- ASSIGNMENT -
Could you transcribe exactly the lines from the one containing "Expert: No, it" through the end of the listing below, both included, but none of the pictures?

- DATASET RECORDS -
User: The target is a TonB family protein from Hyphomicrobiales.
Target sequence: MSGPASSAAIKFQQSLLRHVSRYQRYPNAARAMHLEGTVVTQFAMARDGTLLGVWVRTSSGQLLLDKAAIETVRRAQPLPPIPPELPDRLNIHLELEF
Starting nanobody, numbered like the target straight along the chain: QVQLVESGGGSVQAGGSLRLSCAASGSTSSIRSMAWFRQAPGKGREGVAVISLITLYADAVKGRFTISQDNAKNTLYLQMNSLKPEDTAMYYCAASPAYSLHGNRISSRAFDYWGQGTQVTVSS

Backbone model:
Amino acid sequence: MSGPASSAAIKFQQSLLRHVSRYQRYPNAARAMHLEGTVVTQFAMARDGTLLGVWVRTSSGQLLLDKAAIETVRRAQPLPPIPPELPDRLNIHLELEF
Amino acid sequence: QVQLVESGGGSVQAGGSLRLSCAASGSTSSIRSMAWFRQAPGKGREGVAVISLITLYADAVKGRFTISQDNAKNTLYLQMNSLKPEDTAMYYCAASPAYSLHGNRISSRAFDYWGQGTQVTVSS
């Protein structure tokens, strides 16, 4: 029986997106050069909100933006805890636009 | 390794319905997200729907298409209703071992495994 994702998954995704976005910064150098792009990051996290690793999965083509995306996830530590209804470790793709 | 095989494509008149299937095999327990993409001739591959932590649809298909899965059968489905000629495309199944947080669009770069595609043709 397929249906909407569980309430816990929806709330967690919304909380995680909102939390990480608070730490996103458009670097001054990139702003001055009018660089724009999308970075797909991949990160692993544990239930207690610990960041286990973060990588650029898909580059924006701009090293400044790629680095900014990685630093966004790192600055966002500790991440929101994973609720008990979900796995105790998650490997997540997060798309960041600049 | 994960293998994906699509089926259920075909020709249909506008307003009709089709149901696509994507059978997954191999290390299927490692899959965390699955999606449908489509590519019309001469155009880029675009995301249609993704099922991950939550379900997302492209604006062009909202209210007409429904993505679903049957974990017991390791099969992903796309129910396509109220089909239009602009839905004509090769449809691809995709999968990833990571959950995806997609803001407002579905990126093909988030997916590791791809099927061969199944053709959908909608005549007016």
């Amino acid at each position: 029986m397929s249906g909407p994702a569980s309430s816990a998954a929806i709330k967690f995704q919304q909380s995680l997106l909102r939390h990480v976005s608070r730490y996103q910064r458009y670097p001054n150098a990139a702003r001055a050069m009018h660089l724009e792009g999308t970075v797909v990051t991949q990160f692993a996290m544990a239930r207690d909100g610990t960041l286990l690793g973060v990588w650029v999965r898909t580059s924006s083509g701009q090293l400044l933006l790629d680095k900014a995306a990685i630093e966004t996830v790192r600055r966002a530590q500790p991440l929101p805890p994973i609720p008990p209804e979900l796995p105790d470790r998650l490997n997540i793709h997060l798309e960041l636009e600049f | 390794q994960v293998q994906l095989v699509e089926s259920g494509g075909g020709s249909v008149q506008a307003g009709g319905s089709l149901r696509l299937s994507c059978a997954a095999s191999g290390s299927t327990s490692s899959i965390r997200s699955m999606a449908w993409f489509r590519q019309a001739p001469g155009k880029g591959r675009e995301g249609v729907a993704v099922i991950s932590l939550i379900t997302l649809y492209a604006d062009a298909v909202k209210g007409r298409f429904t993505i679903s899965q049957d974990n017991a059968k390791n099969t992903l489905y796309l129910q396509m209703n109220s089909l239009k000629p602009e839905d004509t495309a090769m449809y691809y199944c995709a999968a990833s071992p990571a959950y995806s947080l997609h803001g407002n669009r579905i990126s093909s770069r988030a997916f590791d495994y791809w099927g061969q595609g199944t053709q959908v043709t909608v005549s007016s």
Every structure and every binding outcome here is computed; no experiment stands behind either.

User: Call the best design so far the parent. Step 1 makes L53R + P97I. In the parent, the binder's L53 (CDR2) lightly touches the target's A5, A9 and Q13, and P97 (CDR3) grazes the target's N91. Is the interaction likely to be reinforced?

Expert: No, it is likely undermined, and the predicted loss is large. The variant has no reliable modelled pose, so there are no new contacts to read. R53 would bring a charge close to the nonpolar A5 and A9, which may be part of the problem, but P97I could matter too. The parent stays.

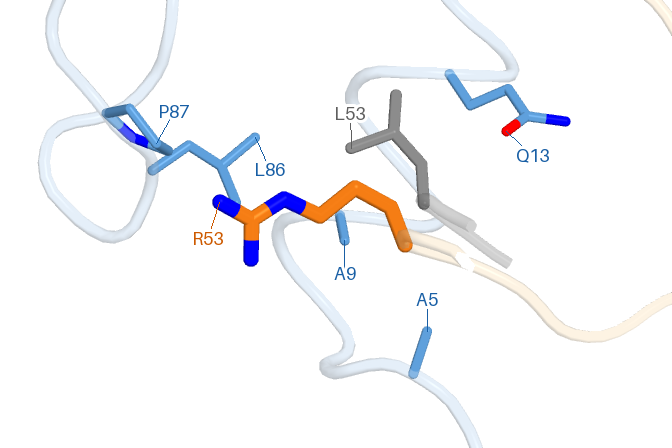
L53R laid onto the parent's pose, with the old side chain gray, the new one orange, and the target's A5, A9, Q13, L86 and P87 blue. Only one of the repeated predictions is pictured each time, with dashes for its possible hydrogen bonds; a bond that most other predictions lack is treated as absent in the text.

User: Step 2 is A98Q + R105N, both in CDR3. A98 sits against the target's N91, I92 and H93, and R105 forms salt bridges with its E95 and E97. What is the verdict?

- YOUR RESPONSE -
Expert: No, it is likely undermined, and the predicted loss is large. The variant has no reliable modelled pose, so there are no new contacts to read. R53 would bring a charge close to the nonpolar A5 and A9, which may be part of the problem, but P97I could matter too. The parent stays.

L53R laid onto the parent's pose, with the old side chain gray, the new one orange, and the target's A5, A9, Q13, L86 and P87 blue. Only one of the repeated predictions is pictured each time, with dashes for its possible hydrogen bonds; a bond that most other predictions lack is treated as absent in the text.

User: Step 2 is A98Q + R105N, both in CDR3. A98 sits against the target's N91, I92 and H93, and R105 forms salt bridges with its E95 and E97. What is the verdict?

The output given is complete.